Most of the third quarter gain occurred in July, StatsCan said. Economic activity declined in August before edging up 0.1% in September ahead of the financial market meltdown in October.

Canadian producers increased their output in the third quarter, StatsCan said. The production of goods rebounded in the third quarter following four consecutive quarterly declines. The increase was led by the mining sector, notably support activities for oil and gas extraction, as well as construction. The manufacturing sector edged up while forestry continued its decline. Production in the services industries continued to grow, with notable gains in the public sector and, to a lesser extent, in retail trade and wholesale trade.
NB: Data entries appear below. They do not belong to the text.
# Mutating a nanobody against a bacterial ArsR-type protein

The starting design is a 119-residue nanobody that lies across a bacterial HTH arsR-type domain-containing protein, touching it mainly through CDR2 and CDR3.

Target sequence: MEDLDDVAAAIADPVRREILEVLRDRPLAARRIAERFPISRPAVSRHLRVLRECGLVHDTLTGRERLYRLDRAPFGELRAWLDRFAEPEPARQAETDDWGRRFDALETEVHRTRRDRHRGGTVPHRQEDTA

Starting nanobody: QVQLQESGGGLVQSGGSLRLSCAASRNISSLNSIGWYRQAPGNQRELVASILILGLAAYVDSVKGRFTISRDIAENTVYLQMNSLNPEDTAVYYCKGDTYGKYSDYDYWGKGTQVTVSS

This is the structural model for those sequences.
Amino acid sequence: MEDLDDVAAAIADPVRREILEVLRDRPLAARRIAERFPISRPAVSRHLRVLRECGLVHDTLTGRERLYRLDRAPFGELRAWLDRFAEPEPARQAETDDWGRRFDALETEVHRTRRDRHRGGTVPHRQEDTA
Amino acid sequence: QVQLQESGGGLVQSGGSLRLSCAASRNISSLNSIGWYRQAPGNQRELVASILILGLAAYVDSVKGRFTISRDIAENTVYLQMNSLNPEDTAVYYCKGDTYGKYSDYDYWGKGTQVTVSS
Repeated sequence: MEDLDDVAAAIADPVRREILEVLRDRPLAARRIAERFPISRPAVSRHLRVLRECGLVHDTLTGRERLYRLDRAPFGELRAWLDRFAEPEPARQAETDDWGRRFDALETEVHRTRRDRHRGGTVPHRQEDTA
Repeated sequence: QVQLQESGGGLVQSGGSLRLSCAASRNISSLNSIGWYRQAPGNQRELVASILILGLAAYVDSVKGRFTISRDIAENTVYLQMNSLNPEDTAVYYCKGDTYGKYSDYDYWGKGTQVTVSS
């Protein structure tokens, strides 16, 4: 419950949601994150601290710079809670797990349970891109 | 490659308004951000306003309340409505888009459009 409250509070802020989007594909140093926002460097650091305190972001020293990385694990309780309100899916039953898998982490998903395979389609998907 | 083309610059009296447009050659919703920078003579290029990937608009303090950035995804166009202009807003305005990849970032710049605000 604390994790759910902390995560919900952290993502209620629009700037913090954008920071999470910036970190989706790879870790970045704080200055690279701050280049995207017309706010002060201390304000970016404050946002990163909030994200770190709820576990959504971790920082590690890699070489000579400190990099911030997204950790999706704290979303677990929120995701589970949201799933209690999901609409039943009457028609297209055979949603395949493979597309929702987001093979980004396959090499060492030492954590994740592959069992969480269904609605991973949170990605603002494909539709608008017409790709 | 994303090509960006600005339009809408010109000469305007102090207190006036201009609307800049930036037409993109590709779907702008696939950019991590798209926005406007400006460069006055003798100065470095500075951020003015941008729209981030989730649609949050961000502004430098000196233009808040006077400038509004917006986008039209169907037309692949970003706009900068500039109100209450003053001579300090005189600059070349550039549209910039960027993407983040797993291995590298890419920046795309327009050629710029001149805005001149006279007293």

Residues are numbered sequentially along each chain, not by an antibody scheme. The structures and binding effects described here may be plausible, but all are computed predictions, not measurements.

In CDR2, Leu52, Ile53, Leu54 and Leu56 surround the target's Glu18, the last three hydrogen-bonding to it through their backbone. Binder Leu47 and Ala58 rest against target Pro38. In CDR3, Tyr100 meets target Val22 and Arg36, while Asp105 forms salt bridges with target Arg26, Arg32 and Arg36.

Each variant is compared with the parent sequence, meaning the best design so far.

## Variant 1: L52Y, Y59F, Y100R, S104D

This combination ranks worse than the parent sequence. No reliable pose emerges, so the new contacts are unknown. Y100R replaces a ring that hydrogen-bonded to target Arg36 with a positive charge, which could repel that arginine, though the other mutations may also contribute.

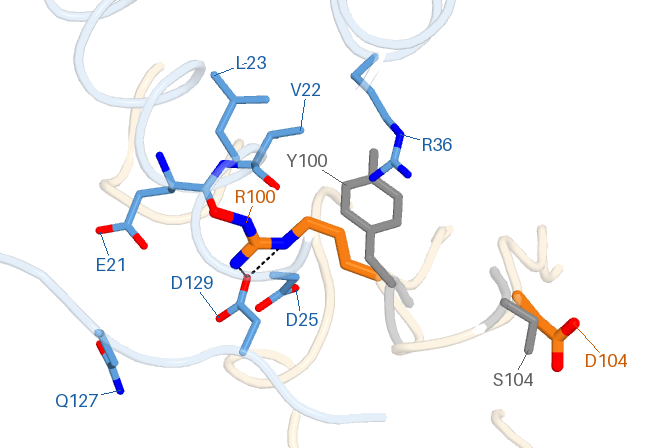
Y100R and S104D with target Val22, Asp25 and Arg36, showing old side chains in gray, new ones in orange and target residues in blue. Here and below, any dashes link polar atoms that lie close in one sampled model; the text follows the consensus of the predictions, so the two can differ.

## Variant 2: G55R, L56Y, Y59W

StatsCan noted that economic growth has been weak since the beginning of the year, as foreign demand has weakened and growth of domestic demand has slowed. Exports declined for the fifth consecutive quarter and growth of final domestic demand decelerated to 0.1%, largely as a result of a slowdown in consumer expenditure.

“The instability of world financial markets did not appear to have a significant impact on funds borrowed in domestic financial markets in the third quarter,” StatsCan said. However, funds borrowed by the domestic non-financial sectors on financial markets slowed. The fluctuation was similar to that which has typically been observed in the past.

“The reduction in funds borrowed by the household sector was partially offset by increased borrowing by non-financial corporations in the third quarter, which accounted for just over one-third of all funds raised, driven by an increase in bank loans,” StatsCan said.

The modest growth was partially driven by non-residential structures and higher inventories, neither of which are sustainable going forward, according to BMO Capital Markets deputy chief economist Douglas Porter.

“Fourth quarter GDP will quite likely be negative, as the deepening U.S. downturn digs more heavily into exports and domestic demand is hit by sagging consumer and business confidence,” Porter said.